- [REQUIREMENT]
Among the entries below, find the line with "Val33 to Leu is" and the line with "Gln22 to Ala is". Return exactly those lines and every line between them, but no pictures.

- [Records from a data collection]
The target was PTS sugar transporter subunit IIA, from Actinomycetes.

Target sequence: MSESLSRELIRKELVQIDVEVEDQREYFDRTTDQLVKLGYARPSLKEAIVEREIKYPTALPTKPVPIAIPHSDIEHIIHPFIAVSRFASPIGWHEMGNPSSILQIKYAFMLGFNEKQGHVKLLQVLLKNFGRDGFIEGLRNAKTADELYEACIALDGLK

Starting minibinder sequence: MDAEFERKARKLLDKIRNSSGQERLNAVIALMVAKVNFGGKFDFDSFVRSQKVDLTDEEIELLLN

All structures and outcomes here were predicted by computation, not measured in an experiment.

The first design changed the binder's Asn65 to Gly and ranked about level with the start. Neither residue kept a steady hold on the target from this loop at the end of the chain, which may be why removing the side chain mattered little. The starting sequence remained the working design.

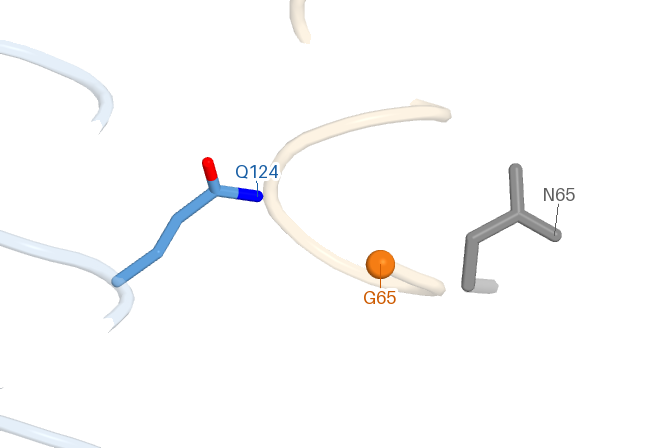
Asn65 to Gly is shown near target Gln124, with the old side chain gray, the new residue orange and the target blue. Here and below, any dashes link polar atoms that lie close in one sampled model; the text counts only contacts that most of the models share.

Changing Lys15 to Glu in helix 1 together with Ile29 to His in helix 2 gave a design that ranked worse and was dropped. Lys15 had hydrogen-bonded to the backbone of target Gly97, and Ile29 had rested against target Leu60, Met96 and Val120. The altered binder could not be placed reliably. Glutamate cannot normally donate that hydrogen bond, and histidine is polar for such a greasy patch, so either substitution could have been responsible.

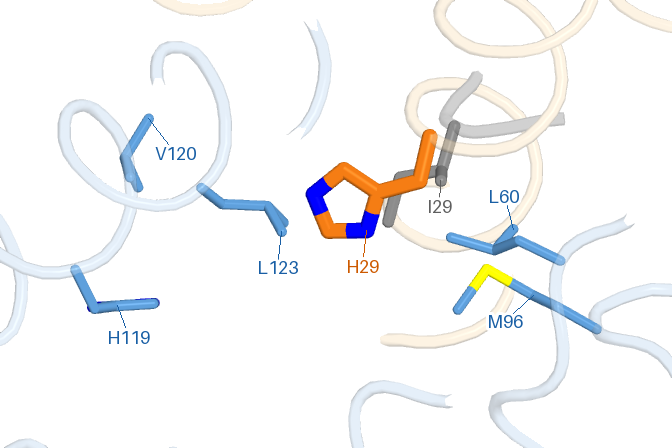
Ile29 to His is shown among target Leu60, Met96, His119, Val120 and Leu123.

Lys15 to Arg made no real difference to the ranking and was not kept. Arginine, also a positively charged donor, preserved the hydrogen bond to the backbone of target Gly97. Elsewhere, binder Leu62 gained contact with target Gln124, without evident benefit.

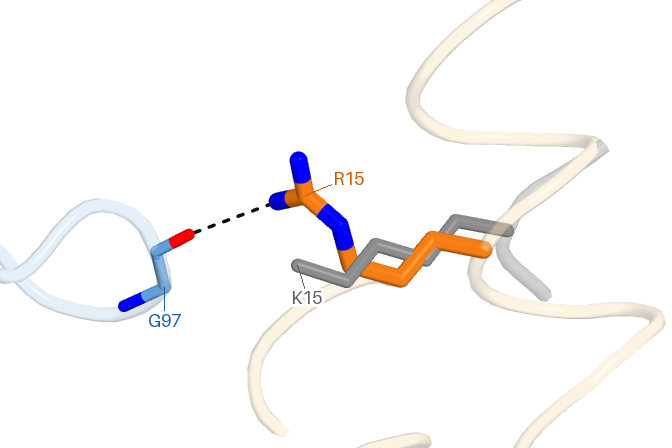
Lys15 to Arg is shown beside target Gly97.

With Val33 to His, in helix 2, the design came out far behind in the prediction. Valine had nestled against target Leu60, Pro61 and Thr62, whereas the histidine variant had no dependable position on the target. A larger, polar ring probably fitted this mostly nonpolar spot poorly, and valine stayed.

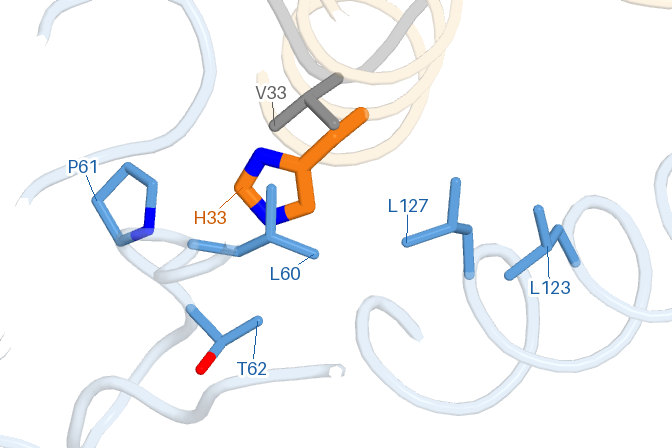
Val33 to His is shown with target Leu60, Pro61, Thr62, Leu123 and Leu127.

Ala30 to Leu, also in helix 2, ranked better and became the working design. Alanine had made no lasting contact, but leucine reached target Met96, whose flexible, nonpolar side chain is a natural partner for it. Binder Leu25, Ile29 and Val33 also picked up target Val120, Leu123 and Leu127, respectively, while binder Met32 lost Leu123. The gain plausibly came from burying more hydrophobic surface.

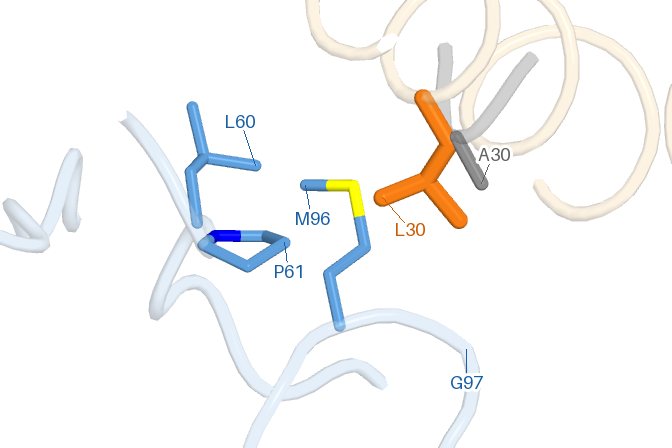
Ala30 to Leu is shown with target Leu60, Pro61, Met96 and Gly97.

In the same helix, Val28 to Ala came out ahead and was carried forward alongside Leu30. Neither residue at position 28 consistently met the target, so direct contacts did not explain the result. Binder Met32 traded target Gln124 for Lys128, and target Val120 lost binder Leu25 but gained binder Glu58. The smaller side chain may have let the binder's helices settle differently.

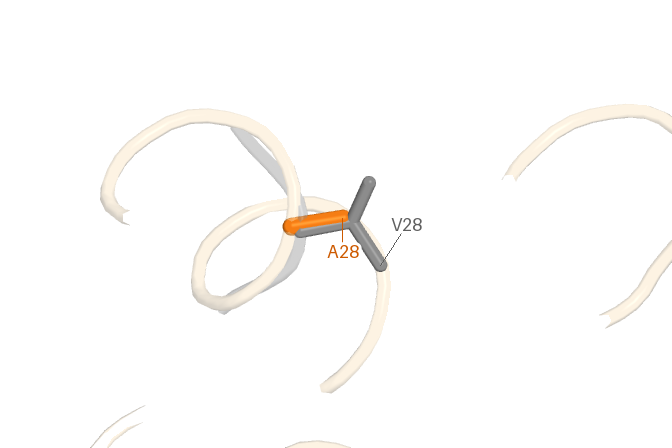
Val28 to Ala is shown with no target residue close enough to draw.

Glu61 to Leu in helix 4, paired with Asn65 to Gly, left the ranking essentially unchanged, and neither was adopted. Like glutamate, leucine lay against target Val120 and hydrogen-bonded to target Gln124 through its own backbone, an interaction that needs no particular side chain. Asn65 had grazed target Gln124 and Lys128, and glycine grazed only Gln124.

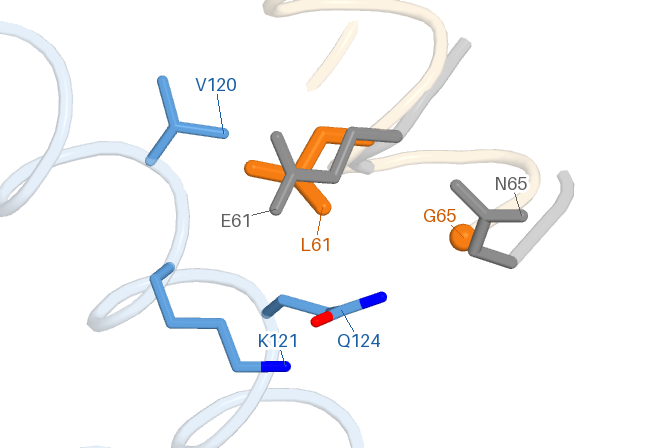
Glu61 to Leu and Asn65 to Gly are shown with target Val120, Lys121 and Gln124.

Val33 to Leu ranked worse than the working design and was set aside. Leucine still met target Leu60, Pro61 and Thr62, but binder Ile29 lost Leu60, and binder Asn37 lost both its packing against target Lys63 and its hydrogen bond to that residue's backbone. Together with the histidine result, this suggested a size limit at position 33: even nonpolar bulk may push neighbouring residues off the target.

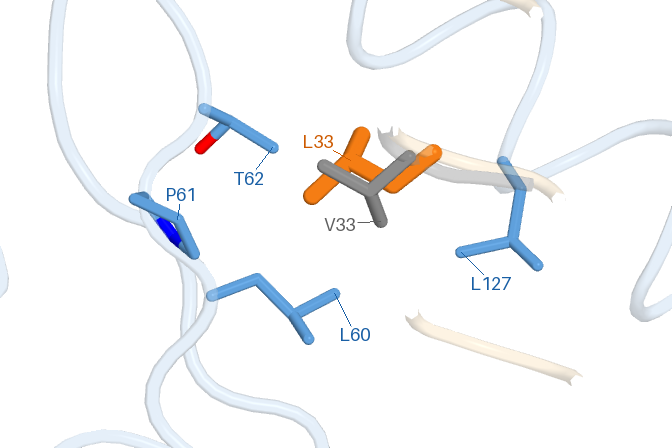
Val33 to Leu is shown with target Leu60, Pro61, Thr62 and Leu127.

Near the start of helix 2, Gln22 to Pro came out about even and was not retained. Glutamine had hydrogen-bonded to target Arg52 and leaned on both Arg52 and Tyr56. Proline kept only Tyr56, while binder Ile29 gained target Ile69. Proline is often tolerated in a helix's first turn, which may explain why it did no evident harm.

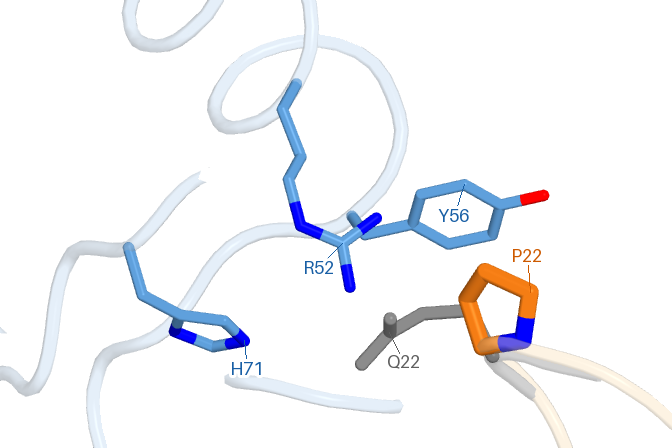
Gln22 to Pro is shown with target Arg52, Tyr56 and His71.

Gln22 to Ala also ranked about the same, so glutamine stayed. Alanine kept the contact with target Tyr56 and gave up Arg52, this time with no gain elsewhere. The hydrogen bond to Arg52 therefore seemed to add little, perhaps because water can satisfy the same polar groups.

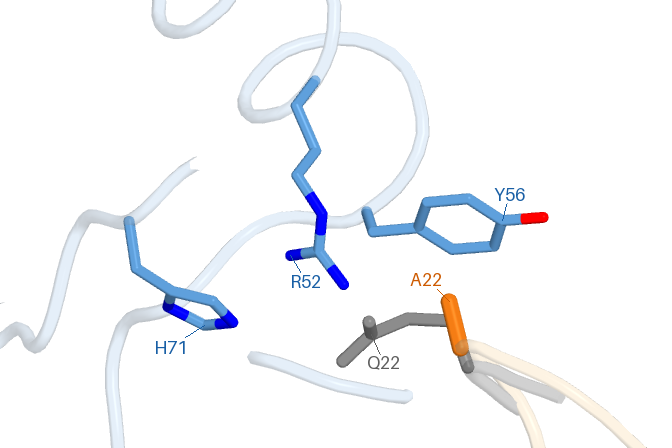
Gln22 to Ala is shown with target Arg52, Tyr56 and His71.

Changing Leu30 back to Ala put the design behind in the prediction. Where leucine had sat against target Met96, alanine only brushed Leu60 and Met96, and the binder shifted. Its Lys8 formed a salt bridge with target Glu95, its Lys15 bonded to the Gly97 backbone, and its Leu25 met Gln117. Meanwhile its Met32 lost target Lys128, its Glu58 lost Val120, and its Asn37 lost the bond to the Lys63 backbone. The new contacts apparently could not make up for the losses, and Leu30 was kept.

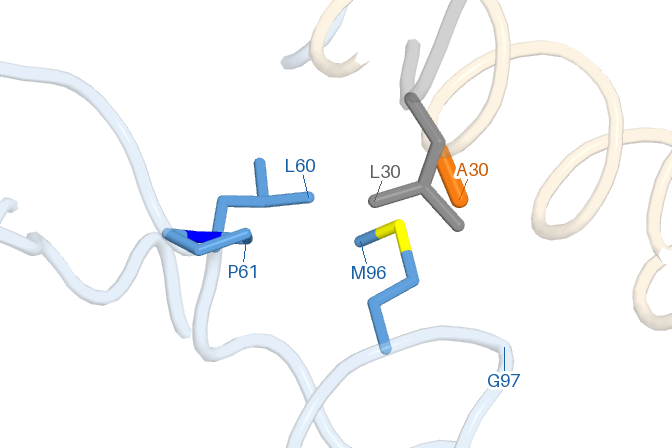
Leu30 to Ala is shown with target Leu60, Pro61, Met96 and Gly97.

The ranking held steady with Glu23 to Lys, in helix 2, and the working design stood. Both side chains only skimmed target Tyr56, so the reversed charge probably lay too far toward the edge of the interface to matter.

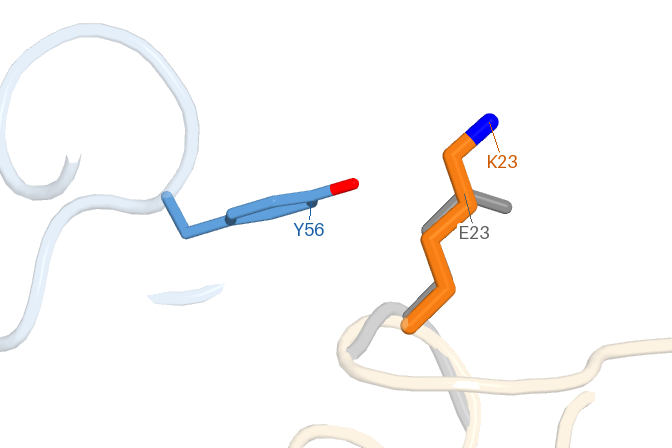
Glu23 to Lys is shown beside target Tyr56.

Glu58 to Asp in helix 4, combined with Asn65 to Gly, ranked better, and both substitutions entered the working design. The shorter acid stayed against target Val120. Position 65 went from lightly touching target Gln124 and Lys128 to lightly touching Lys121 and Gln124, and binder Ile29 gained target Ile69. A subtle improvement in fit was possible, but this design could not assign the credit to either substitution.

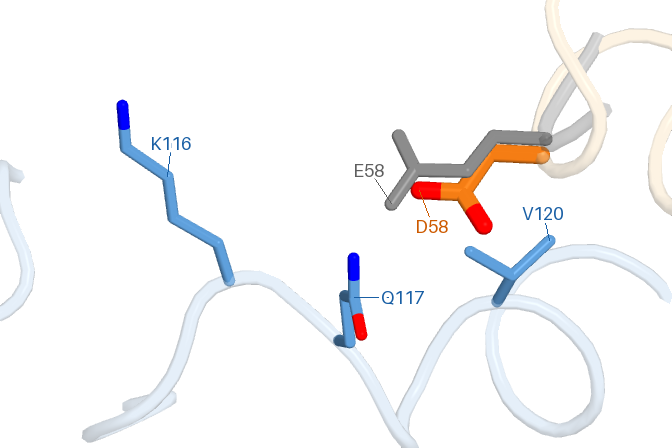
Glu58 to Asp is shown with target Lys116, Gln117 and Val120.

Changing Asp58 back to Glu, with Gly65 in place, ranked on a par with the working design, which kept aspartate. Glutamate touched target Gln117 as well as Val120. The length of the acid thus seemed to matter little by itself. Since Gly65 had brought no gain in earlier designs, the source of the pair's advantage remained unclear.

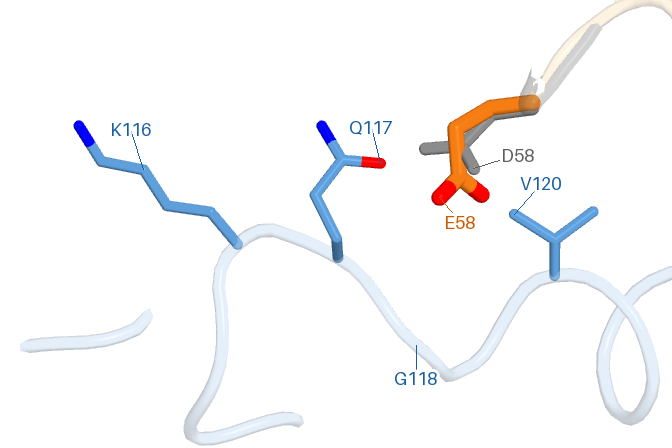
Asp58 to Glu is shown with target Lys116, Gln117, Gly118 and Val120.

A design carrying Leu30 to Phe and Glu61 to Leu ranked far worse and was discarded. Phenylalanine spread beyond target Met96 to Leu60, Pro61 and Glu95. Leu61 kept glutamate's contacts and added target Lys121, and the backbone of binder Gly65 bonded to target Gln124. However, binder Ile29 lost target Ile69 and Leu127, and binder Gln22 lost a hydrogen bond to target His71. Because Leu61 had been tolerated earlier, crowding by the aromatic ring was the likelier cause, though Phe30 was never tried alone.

- [RESULT OF THIS TASK]
Val33 to Leu is shown with target Leu60, Pro61, Thr62 and Leu127.

Near the start of helix 2, Gln22 to Pro came out about even and was not retained. Glutamine had hydrogen-bonded to target Arg52 and leaned on both Arg52 and Tyr56. Proline kept only Tyr56, while binder Ile29 gained target Ile69. Proline is often tolerated in a helix's first turn, which may explain why it did no evident harm.

Gln22 to Pro is shown with target Arg52, Tyr56 and His71.

Gln22 to Ala also ranked about the same, so glutamine stayed. Alanine kept the contact with target Tyr56 and gave up Arg52, this time with no gain elsewhere. The hydrogen bond to Arg52 therefore seemed to add little, perhaps because water can satisfy the same polar groups.

Gln22 to Ala is shown with target Arg52, Tyr56 and His71.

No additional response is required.